Для начала Беневский пишет в Австрию Иосифу II. Тот дал барону бумагу с указанием строить на Мадагаскаре крепости, но не посулил никакой финансовой помощи. А без денег не стоило и затевать дела с какими-либо крепостями, барону ли было не знать… Относительно Франции он давно уже не питал иллюзий. Оставались только две страны, которые в состоянии были освоить столь грандиозное предприятие, — Англия и Россия. Но с Россией по известным причинам барон не хотел бы связываться.

Осенью 1783 года Беневский в Лондоне. Довольно быстро он завязал знакомства в высших правительственных сферах. Здесь много слышали о бароне. В журналах о нем печатали пространные статьи, особенно после того как из третьей кругосветной экспедиции возвратились корабли Кука. Правда, самого Кука уже не было в живых, но остался его отчет, содержащий и рассказ о встрече с Измайловым на острове Уналашке. Измайлов, понятно, много наговорил англичанам о неистовом бароне, высадившем его на необитаемый остров. Знали в Англии также о деятельности барона на Мадагаскаре. К его предложению отнеслись не без любопытства. Короче, он обрисовал все выгоды Мадагаскара — сырьевой, торговой и стратегической базы. Он гарантировал эти выгоды в обмен на поставки военного и прочего снаряжения, а также финансовые займы. Но отвергал при этом всякую мысль о диктате со стороны Англии. Нет, нет, мы и сами с усами! Мадагаскар должен быть суверенным. В результате переговоры зашли в тупик.
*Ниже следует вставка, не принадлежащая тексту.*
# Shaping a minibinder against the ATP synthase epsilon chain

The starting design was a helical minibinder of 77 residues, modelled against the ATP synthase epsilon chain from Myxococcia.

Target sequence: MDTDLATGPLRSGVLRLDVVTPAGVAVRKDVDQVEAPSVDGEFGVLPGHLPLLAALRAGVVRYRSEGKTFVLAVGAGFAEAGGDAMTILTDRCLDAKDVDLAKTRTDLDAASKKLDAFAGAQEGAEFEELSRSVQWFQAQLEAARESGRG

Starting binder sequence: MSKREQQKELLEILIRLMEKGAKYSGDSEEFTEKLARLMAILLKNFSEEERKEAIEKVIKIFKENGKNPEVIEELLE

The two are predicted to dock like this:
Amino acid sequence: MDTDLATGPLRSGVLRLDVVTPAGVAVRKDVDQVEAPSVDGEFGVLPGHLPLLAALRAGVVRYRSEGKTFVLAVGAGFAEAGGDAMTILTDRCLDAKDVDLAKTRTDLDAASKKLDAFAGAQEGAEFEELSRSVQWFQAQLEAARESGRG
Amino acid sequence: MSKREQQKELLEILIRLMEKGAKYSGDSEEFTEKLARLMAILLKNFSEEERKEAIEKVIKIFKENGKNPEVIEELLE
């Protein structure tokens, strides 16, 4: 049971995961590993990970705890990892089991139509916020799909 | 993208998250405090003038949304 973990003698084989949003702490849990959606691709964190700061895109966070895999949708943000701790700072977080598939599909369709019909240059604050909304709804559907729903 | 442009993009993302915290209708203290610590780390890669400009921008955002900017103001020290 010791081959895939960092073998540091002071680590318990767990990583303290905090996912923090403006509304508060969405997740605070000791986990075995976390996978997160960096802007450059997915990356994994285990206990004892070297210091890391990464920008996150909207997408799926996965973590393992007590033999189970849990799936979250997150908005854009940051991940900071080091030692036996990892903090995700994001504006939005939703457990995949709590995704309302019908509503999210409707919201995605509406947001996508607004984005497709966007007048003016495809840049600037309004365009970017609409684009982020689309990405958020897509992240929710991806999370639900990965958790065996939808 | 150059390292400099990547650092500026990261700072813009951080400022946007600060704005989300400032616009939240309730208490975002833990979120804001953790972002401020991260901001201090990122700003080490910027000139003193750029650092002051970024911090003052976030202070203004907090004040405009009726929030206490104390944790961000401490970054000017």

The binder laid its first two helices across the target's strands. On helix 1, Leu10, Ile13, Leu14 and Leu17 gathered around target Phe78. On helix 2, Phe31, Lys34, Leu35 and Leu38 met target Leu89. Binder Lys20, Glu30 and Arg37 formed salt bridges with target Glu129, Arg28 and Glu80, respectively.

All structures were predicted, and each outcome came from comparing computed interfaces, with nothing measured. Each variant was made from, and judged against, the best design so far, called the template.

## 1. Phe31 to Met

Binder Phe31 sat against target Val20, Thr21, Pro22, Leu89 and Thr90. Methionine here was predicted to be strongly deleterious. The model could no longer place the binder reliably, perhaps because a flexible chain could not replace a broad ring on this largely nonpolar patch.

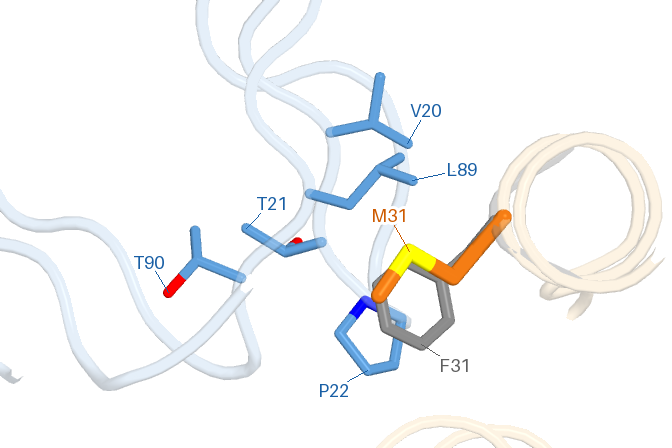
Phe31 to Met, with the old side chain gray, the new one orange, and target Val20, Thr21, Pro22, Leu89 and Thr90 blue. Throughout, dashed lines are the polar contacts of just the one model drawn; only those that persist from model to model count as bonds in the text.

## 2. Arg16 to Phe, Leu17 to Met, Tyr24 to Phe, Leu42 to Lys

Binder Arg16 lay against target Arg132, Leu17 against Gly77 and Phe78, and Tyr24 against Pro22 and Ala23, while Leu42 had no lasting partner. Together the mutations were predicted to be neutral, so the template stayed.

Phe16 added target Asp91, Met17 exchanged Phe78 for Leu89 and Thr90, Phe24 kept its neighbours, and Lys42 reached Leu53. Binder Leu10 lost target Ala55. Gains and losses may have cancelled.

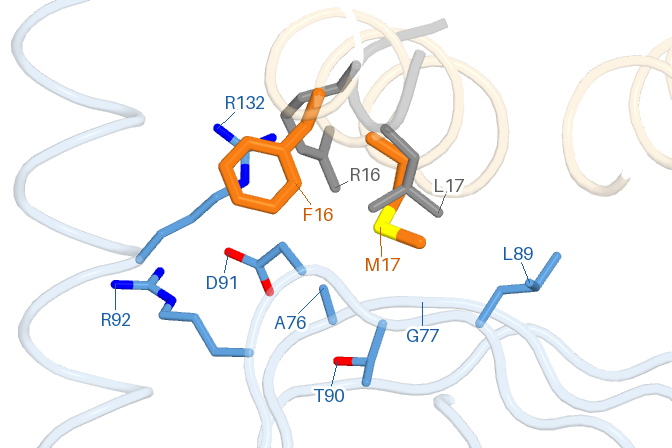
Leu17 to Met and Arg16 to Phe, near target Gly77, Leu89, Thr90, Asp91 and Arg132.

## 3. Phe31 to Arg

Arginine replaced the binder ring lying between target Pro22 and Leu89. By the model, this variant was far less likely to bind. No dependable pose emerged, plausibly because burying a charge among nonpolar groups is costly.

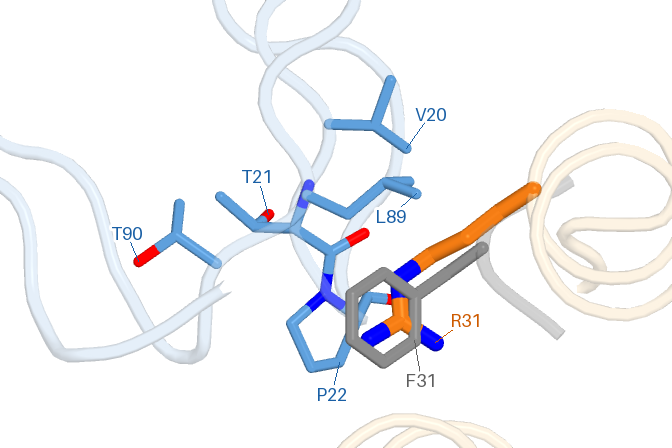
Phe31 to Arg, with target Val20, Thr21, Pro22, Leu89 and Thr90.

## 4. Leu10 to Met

Возможно, еще и потому, что англичан пока мало привлекало восточное побережье Африки.

Почти маниакальный в устремленности к цели, не понятый ни во Франции, ни в Австрии, ни в Англии, барон решает обратиться к частным лицам. Барон стал искать свободный капитал, который можно было бы вложить в такое предприятие, как освоение Мадагаскара. Но прежде он встретил своеобразную личность — Жана Магеллана[20], потомка знаменитого португальского мореплавателя. Давно уже Магеллан оставил свое отечество и подвизался в Лондоне в качестве воспитателя юных аристократов. Здесь он стал известен как ученый.

Беневский обрадовался столь неожиданному и как бы даже знаменательному знакомству. Уже сама фамилия Магеллан звучала для барона сладкой музыкой. Под ее аккомпанемент мерещились ему каравеллы с косыми парусами, круто кренящиеся на борт, и ощущался в руках чуть подрагивающий штурвал.

Еще в Париже барон читал Франклину первые наброски мемуаров. Должно быть, Франклин дал ему те или иные советы. Магеллан же взялся способствовать публикации мемуаров. Ему не чужды были и торговые дела. Он сочувственно отнесся к идее цивилизации Мадагаскара, представлявшейся вполне осуществимой. Он готов был помочь барону собственным капиталом и обещал найти других компаньонов. Впрочем, заметил он, вряд ли следует ориентироваться в таком деле на Англию или Францию. Лучше связать свои надежды с только еще встающими на ноги, но весьма предприимчивыми янки.

14 апреля 1784 года барон навсегда покинул берега Европы. С ним ехали жена и ее юный брат Генский, товарищи по торговому союзу — все близкие ему люди. В кармане у барона лежали рекомендательные письма в лучшие торговые дома Америки.